Por eso, el TSJCLM concluye que, aunque la convivencia estuviera clara, la ausencia de publicidad formal (registro o documento público) impide el reconocimiento de la pensión.


6) Qué hacer para evitarlo (y qué revisar si el fallecimiento ya ocurrió)

Si estáis conviviendo y queréis estar cubiertos

  • Inscribíos como pareja de hecho (registro autonómico o municipal) o
  • otorgad escritura pública de constitución.
  • Y no lo dejéis “para más adelante”: la ley exige 2 años de antelación.

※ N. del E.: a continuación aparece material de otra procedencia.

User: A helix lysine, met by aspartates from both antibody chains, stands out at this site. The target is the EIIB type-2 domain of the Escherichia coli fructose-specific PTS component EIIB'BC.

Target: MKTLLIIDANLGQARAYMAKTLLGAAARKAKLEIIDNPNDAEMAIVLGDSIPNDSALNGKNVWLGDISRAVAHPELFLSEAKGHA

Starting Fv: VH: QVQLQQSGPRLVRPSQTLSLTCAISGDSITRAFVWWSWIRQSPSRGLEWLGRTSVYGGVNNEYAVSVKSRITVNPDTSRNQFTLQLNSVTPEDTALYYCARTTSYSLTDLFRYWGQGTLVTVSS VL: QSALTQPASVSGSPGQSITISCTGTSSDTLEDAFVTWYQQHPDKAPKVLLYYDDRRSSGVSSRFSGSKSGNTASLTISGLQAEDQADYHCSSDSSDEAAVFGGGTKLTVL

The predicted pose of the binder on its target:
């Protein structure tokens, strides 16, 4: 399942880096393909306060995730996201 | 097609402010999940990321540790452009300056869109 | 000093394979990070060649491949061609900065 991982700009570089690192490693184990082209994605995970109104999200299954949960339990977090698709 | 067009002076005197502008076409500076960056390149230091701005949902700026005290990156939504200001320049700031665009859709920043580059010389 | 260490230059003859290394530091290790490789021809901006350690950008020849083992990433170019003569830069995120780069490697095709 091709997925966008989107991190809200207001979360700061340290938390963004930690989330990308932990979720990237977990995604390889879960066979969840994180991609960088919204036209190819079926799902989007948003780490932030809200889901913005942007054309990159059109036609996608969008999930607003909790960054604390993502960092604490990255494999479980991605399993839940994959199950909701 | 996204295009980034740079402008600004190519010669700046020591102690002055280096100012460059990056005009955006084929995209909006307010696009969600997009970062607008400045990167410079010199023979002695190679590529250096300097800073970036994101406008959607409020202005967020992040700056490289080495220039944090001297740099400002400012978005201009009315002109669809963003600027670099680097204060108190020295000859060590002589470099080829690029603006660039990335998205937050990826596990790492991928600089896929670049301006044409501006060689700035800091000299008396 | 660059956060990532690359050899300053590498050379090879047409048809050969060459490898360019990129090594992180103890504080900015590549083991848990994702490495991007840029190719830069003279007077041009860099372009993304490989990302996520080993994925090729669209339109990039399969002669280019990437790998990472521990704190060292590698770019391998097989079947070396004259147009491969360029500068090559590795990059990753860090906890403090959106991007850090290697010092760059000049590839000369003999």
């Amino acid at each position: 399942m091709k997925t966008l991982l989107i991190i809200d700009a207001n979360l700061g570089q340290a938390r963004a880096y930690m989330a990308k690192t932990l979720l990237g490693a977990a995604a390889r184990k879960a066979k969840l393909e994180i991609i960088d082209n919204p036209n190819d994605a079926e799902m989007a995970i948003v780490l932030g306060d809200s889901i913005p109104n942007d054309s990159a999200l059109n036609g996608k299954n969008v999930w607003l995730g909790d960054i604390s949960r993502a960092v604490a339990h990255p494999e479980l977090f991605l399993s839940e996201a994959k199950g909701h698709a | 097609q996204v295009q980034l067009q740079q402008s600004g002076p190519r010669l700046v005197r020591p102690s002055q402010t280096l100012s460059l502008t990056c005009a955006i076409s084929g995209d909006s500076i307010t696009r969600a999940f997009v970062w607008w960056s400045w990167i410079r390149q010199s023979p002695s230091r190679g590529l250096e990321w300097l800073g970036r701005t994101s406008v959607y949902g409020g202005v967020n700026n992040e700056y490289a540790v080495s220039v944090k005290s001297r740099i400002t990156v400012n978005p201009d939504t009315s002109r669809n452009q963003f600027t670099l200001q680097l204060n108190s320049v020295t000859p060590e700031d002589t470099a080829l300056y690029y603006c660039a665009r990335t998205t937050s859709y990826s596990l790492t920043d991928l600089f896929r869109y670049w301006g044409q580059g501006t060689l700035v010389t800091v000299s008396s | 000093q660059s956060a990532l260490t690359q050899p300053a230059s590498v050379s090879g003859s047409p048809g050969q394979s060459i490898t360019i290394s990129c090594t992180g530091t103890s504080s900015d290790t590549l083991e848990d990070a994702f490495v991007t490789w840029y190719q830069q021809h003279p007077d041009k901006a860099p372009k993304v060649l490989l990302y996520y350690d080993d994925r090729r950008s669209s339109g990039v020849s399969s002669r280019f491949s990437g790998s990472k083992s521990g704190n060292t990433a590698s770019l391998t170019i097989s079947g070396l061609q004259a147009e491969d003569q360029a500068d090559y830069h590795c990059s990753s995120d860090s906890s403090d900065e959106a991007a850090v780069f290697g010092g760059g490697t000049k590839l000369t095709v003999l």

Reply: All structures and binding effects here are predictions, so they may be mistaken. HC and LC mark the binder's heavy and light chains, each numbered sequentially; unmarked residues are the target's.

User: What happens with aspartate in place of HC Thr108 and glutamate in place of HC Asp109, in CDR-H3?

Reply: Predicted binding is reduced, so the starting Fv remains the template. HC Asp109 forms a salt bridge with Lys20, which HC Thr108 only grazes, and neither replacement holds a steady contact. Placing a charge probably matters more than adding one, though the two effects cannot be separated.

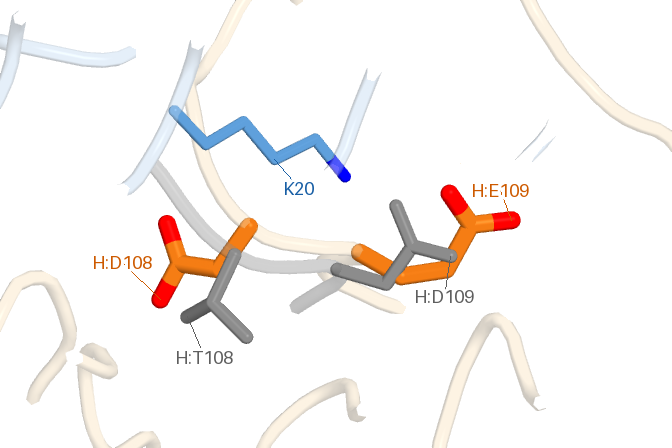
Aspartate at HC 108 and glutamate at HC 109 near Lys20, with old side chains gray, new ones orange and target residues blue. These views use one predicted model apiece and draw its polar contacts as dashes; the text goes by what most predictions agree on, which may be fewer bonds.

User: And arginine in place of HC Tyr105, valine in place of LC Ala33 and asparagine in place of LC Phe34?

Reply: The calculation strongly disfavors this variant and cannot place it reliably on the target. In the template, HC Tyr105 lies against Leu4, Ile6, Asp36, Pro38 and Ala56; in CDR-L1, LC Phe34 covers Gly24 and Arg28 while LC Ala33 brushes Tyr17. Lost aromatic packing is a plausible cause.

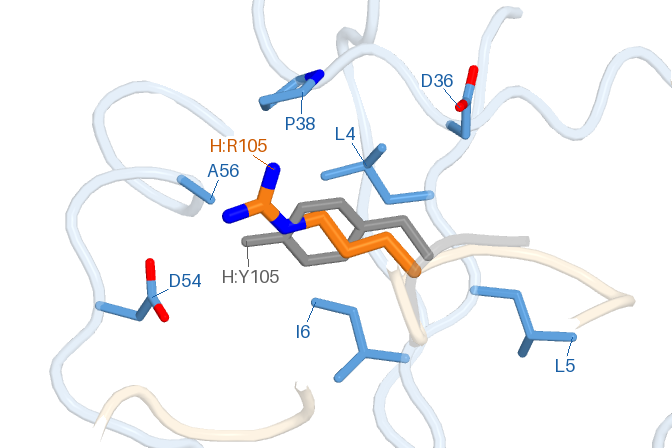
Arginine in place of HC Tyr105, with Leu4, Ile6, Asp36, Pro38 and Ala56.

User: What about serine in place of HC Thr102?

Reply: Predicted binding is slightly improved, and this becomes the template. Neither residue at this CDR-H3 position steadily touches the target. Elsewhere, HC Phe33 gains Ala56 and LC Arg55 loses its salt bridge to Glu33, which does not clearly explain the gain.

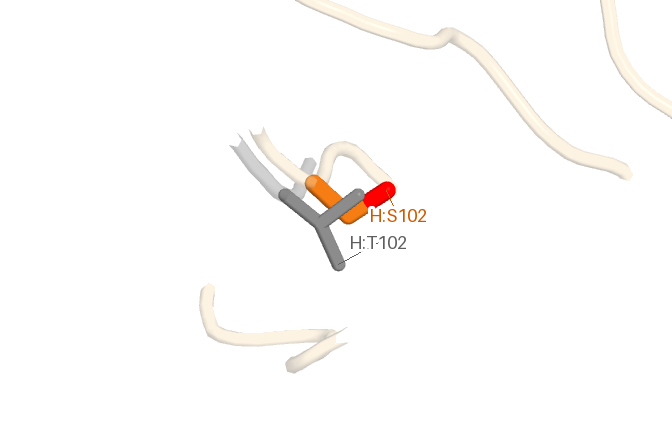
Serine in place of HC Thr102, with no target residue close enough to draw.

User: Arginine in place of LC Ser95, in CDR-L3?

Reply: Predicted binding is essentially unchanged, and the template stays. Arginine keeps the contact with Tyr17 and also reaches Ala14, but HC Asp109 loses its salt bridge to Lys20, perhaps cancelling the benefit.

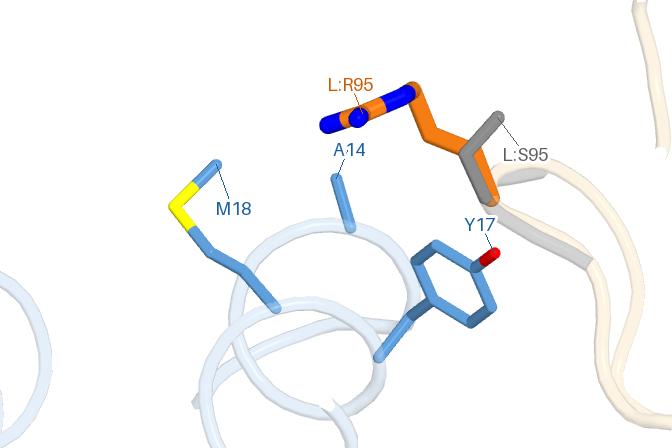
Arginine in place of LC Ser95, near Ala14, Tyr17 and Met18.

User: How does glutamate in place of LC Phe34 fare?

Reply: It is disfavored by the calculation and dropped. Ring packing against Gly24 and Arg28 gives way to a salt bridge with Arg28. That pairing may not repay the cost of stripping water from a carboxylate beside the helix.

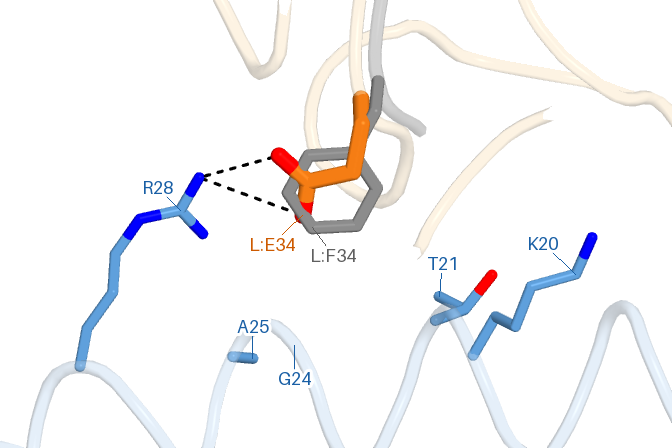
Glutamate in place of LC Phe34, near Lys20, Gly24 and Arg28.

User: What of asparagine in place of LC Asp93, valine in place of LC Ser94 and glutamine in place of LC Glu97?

Si el fallecimiento ya se produjo y la pensión fue denegada

No todos los casos son idénticos. Puede haber vías excepcionales (por ejemplo, supuestos transitorios como los regulados en la Disposición adicional 40ª de la LGSS, con requisitos y plazos muy concretos), pero también exigen acreditar la pareja en los términos del art. 221.2.


Conclusión

La STSJ CLM 150/2025 es una advertencia práctica: en materia de viudedad, la pareja de hecho es una realidad social muy extendida, pero el derecho a la pensión está ligado a una condición formal.

Convivir muchos años (incluso con hijos) no siempre basta si no se cumplió el requisito de inscripción o documento público con la antelación legal.